>>>>

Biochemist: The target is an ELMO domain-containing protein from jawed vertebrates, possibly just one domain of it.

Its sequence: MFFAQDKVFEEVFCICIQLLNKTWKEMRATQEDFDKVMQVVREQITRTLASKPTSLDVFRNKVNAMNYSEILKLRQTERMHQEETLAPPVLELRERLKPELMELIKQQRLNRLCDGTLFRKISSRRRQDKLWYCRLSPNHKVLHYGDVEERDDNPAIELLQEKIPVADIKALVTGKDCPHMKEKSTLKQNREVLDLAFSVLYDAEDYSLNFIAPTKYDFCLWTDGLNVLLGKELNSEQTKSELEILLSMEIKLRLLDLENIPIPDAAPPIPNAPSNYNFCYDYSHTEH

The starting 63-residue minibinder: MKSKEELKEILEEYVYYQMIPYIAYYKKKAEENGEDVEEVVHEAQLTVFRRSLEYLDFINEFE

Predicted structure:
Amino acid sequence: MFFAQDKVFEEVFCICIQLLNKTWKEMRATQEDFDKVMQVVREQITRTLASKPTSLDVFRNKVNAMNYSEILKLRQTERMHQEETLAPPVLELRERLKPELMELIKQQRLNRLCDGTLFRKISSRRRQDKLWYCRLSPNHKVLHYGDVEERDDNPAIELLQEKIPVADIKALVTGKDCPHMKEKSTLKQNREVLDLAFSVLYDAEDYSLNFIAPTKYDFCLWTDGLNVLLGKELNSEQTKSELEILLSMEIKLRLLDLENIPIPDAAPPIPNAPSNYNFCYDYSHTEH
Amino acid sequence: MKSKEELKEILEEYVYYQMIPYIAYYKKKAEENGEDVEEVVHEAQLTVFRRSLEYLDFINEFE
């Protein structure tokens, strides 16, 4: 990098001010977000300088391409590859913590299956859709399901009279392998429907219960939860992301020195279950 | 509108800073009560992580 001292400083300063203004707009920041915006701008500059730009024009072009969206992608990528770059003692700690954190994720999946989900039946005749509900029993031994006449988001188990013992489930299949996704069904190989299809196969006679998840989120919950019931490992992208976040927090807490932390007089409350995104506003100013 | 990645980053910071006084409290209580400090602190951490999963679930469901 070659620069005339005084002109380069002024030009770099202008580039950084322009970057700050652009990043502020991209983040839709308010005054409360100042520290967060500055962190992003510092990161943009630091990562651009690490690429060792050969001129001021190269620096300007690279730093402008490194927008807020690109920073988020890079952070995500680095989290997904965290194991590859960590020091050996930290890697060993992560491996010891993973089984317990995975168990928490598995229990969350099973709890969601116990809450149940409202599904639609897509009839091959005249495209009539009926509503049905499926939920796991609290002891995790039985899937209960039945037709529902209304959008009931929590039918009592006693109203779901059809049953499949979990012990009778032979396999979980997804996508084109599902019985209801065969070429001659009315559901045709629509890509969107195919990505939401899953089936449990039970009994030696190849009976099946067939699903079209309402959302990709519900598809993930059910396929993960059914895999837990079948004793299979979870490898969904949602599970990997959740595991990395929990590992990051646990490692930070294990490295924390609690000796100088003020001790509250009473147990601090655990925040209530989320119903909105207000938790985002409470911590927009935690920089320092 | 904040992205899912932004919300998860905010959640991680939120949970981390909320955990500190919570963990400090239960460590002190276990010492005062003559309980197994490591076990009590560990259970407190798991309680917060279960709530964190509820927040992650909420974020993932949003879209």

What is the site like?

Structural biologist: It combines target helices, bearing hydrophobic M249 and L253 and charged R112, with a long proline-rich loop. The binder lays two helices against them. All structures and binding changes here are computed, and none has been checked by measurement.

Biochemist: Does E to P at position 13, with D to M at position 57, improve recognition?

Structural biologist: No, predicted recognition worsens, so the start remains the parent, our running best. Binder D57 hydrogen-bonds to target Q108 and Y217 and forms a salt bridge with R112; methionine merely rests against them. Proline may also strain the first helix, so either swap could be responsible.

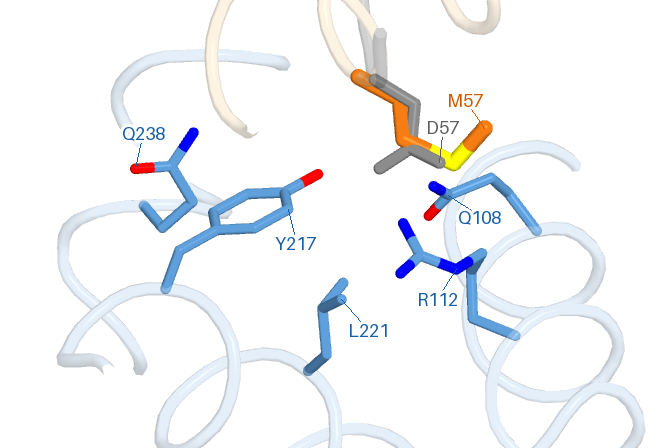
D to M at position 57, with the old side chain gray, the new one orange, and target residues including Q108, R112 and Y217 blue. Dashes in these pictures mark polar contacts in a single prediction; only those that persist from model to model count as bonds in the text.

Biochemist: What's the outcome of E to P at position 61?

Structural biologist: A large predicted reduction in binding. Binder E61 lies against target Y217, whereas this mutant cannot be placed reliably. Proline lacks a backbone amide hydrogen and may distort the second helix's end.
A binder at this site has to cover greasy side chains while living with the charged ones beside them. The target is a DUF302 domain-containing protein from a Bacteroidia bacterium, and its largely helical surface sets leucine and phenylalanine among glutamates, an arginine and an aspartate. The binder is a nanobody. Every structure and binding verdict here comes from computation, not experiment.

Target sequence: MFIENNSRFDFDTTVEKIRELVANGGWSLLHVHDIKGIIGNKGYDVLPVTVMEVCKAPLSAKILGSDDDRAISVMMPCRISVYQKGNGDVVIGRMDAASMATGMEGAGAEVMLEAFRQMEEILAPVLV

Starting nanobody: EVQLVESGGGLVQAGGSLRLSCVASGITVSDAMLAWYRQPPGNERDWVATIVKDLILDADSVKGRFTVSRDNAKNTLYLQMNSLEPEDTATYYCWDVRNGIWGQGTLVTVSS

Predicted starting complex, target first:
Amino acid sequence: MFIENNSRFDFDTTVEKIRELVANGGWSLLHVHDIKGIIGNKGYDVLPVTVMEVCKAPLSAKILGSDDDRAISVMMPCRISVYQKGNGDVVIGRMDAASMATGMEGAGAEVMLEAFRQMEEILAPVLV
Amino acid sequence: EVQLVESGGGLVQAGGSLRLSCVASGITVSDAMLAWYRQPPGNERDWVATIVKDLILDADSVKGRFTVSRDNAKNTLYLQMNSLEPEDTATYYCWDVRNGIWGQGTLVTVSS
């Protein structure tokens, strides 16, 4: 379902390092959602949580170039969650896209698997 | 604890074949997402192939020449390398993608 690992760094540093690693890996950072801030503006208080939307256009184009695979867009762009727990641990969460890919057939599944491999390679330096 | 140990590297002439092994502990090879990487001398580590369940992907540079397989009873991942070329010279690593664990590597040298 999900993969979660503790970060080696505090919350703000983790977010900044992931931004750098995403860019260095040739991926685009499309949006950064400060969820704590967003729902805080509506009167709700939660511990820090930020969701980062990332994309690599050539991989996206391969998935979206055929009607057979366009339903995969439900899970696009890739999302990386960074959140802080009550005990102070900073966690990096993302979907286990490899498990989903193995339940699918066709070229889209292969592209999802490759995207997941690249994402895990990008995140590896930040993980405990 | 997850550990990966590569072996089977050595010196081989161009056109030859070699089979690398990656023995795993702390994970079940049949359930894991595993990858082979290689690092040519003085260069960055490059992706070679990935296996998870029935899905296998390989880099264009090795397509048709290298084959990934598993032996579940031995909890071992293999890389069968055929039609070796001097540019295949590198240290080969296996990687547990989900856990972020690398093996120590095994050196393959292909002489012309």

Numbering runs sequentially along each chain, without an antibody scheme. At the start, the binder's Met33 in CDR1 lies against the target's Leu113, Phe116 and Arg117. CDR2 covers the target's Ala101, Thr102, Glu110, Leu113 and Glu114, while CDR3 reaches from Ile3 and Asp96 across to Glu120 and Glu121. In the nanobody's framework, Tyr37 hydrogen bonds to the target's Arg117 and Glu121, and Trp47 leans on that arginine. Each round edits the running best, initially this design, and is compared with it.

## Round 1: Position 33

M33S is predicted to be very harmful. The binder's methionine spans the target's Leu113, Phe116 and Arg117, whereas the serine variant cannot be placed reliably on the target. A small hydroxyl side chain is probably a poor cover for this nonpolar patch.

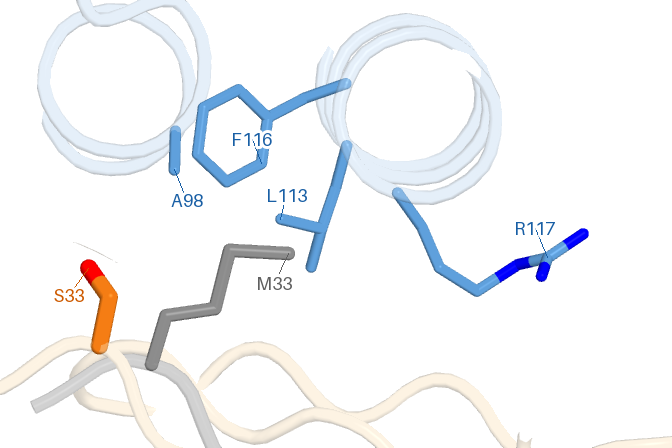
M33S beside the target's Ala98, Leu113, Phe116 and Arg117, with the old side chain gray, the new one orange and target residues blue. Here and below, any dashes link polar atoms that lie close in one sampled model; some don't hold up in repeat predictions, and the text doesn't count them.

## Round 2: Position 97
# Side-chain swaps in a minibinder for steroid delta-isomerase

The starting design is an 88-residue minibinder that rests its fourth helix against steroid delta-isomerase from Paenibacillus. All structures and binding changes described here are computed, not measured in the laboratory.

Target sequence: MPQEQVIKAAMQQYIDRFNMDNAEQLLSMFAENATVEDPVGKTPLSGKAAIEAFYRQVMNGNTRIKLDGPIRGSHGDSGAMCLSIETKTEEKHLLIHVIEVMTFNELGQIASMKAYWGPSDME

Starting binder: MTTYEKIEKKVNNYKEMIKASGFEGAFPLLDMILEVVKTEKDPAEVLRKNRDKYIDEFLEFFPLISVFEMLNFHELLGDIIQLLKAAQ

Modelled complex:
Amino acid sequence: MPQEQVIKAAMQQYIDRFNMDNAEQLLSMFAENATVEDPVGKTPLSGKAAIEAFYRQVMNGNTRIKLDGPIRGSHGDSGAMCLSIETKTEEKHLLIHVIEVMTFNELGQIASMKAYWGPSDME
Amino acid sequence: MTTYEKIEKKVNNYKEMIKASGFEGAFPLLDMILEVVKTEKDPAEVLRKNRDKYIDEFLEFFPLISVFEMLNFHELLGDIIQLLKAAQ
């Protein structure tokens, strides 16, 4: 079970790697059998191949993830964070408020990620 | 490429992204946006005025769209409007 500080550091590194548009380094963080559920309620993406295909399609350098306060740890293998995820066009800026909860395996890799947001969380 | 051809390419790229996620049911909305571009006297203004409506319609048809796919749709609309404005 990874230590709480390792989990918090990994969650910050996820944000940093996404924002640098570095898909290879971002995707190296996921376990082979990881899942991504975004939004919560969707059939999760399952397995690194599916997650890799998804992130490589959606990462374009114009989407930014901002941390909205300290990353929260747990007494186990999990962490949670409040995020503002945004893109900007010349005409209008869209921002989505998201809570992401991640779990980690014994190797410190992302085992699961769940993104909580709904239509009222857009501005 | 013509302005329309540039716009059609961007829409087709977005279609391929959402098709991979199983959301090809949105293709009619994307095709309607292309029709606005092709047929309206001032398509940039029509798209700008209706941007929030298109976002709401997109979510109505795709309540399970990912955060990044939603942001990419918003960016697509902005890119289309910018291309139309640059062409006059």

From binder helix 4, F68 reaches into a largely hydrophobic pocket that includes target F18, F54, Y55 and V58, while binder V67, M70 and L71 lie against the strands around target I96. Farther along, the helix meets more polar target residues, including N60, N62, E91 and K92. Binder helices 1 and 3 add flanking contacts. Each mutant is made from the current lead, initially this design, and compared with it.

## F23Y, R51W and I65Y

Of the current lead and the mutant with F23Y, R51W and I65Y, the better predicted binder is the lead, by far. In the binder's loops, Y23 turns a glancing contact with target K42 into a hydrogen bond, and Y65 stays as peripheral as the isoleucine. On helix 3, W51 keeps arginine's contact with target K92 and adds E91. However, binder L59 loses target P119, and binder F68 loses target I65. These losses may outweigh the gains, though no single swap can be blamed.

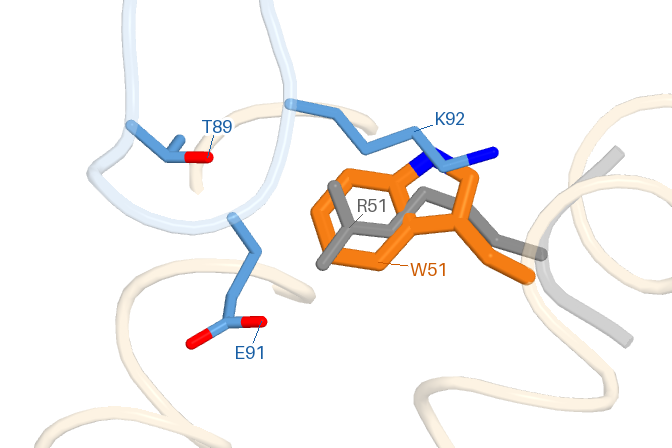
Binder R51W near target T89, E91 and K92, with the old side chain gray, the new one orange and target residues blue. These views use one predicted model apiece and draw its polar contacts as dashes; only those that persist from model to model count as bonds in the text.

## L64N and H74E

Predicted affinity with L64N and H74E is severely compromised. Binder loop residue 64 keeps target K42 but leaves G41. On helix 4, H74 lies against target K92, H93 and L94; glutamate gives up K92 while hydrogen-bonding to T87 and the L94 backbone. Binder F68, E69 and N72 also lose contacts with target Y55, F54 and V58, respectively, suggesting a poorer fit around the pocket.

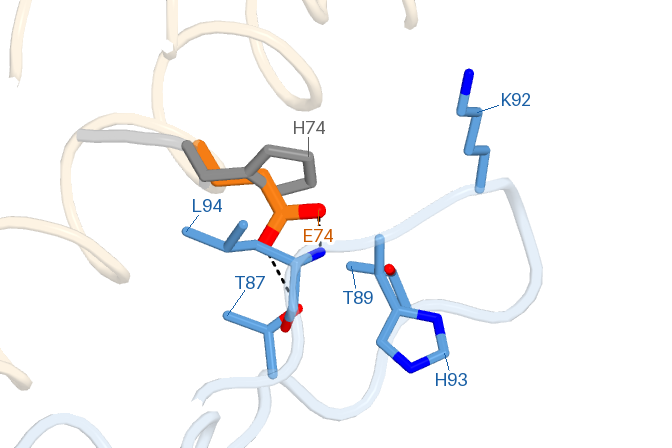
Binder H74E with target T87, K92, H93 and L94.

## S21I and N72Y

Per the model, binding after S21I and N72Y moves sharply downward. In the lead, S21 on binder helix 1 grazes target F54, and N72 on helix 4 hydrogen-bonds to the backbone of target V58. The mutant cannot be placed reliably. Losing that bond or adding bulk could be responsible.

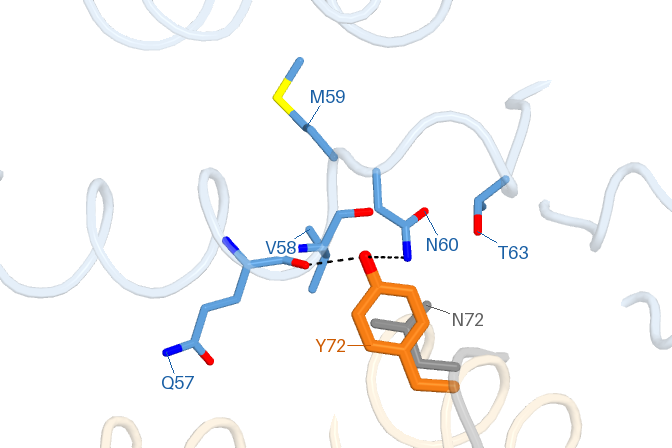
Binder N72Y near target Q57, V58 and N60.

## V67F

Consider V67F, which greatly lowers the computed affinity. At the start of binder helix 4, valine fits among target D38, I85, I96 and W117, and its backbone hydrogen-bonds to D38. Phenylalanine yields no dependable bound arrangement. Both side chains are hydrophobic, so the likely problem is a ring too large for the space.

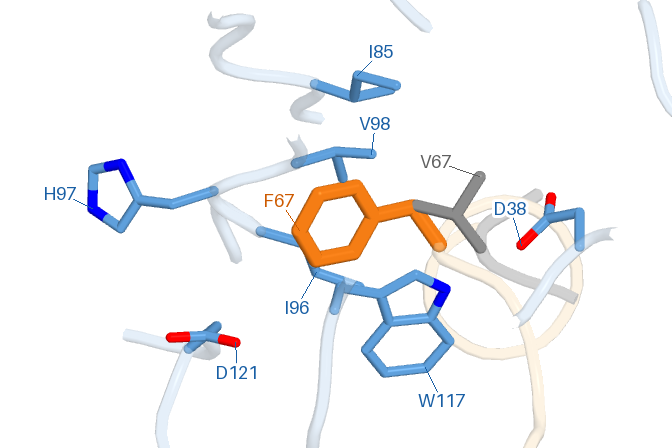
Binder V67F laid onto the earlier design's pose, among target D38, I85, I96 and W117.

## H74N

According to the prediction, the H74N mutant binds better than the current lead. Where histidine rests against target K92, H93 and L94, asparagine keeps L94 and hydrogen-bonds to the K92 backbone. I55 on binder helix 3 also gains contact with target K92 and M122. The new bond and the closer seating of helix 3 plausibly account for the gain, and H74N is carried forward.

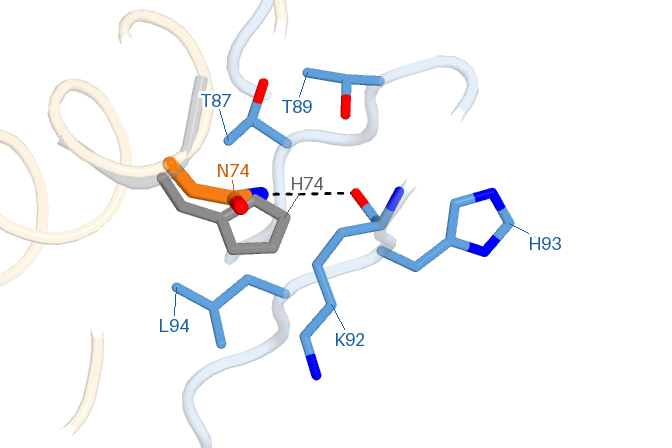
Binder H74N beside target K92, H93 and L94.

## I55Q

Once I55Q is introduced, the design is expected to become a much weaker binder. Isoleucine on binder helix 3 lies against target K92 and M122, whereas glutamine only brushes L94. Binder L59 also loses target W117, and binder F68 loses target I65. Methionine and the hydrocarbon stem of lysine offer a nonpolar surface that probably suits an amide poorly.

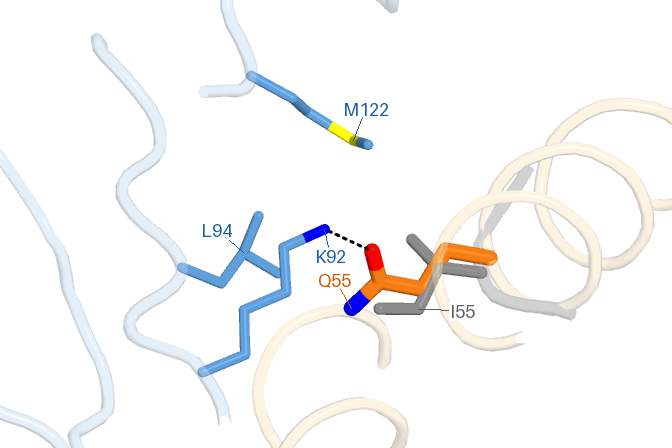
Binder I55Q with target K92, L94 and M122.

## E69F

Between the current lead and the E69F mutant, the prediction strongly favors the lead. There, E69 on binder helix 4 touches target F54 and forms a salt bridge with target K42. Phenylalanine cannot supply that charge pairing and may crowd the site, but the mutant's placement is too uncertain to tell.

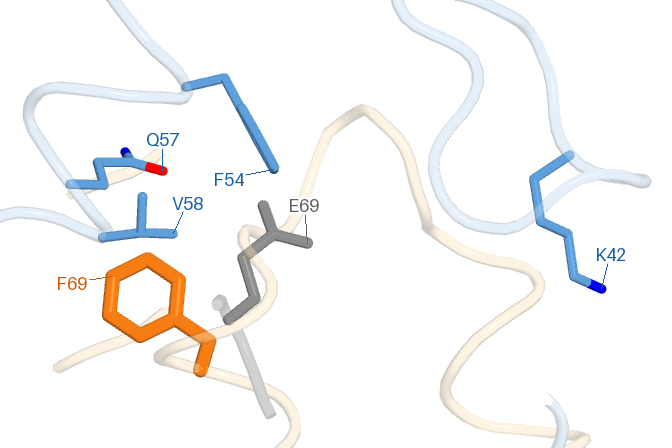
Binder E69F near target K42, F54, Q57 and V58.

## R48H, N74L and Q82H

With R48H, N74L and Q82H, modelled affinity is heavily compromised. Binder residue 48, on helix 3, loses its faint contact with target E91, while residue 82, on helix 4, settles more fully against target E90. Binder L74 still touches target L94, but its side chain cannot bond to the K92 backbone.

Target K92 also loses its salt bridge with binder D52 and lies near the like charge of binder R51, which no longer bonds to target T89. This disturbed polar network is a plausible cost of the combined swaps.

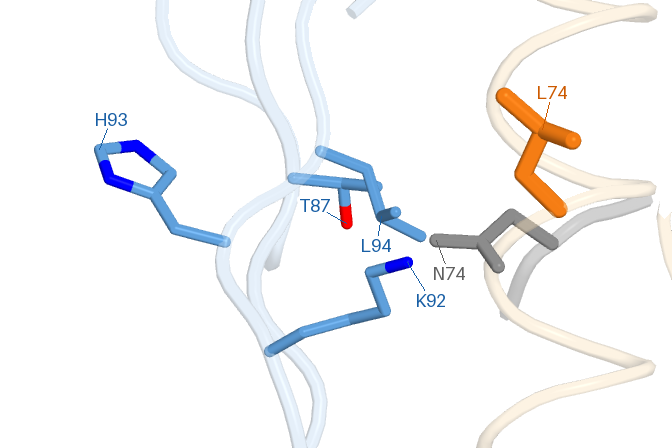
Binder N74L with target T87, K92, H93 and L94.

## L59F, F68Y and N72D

<<<<

■ **TRY IT**
Reproduce every line of the listing above in which the string "What" appears.

■ **RESULT FOR THIS EXERCISE**
What is the site like?
Biochemist: What's the outcome of E to P at position 61?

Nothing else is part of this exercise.